EXERCISE OBJECTIVE - Check every line below for the string "Amino", and copy the lines that contain it.

---------- DATA FOR THIS TASK ----------

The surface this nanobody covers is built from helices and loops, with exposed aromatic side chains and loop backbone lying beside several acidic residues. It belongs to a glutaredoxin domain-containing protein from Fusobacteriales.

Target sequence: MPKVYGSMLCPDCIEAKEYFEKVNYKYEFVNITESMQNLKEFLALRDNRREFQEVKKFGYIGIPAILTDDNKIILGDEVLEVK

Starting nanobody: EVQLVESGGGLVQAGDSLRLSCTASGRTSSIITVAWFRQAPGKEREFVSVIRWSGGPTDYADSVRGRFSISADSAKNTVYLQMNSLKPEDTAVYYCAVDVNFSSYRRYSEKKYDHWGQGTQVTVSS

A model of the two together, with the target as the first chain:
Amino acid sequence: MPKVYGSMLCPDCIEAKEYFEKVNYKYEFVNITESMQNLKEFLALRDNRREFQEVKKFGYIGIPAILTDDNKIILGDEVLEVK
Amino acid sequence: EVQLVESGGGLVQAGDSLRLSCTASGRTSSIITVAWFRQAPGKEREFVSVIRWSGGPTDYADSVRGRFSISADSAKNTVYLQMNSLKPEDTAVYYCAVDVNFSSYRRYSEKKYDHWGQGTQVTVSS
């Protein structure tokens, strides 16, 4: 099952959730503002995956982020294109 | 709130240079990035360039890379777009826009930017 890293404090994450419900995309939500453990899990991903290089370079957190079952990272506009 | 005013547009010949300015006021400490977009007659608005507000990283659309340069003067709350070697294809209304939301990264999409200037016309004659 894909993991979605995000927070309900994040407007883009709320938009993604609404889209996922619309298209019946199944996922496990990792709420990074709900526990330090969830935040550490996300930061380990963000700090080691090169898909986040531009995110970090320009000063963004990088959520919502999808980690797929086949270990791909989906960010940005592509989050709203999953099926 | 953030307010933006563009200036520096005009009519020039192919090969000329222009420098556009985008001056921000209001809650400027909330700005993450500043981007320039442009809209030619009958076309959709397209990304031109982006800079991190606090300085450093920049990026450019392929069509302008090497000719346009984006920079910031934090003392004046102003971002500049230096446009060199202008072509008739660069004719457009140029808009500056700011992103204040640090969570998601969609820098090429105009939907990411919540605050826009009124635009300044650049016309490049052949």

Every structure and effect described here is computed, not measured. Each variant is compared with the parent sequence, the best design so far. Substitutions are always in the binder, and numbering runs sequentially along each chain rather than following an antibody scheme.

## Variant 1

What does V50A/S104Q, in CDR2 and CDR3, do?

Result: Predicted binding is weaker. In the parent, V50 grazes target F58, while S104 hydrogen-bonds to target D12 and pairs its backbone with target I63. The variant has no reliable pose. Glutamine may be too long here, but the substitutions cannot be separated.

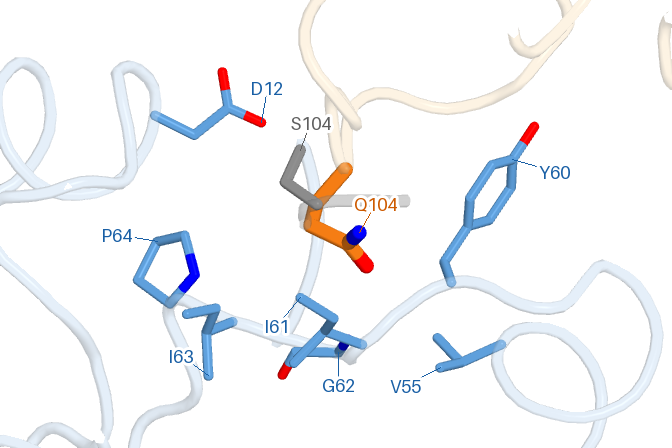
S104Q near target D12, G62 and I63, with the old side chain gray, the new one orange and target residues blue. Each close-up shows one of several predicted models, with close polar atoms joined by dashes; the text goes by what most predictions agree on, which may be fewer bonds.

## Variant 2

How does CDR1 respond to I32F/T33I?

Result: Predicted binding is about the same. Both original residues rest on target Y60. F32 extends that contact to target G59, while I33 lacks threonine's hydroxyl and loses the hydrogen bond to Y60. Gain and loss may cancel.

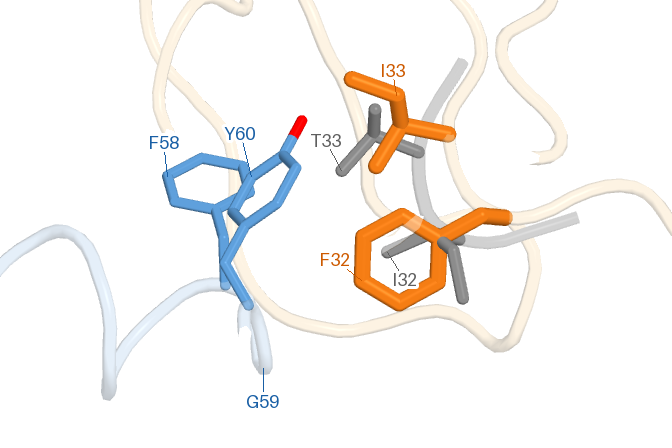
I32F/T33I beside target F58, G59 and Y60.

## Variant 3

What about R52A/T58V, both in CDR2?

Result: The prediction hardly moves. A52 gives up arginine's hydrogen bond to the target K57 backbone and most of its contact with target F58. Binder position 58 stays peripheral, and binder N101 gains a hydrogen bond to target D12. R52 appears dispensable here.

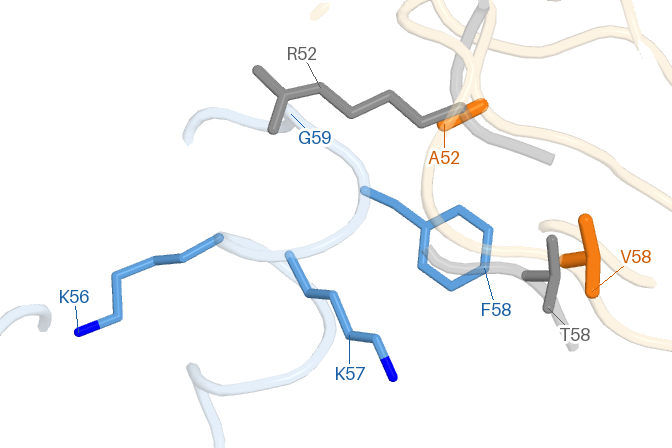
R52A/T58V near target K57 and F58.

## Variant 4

----------

WRITTEN RESPONSE -
Amino acid sequence: MPKVYGSMLCPDCIEAKEYFEKVNYKYEFVNITESMQNLKEFLALRDNRREFQEVKKFGYIGIPAILTDDNKIILGDEVLEVK
Amino acid sequence: EVQLVESGGGLVQAGDSLRLSCTASGRTSSIITVAWFRQAPGKEREFVSVIRWSGGPTDYADSVRGRFSISADSAKNTVYLQMNSLKPEDTAVYYCAVDVNFSSYRRYSEKKYDHWGQGTQVTVSS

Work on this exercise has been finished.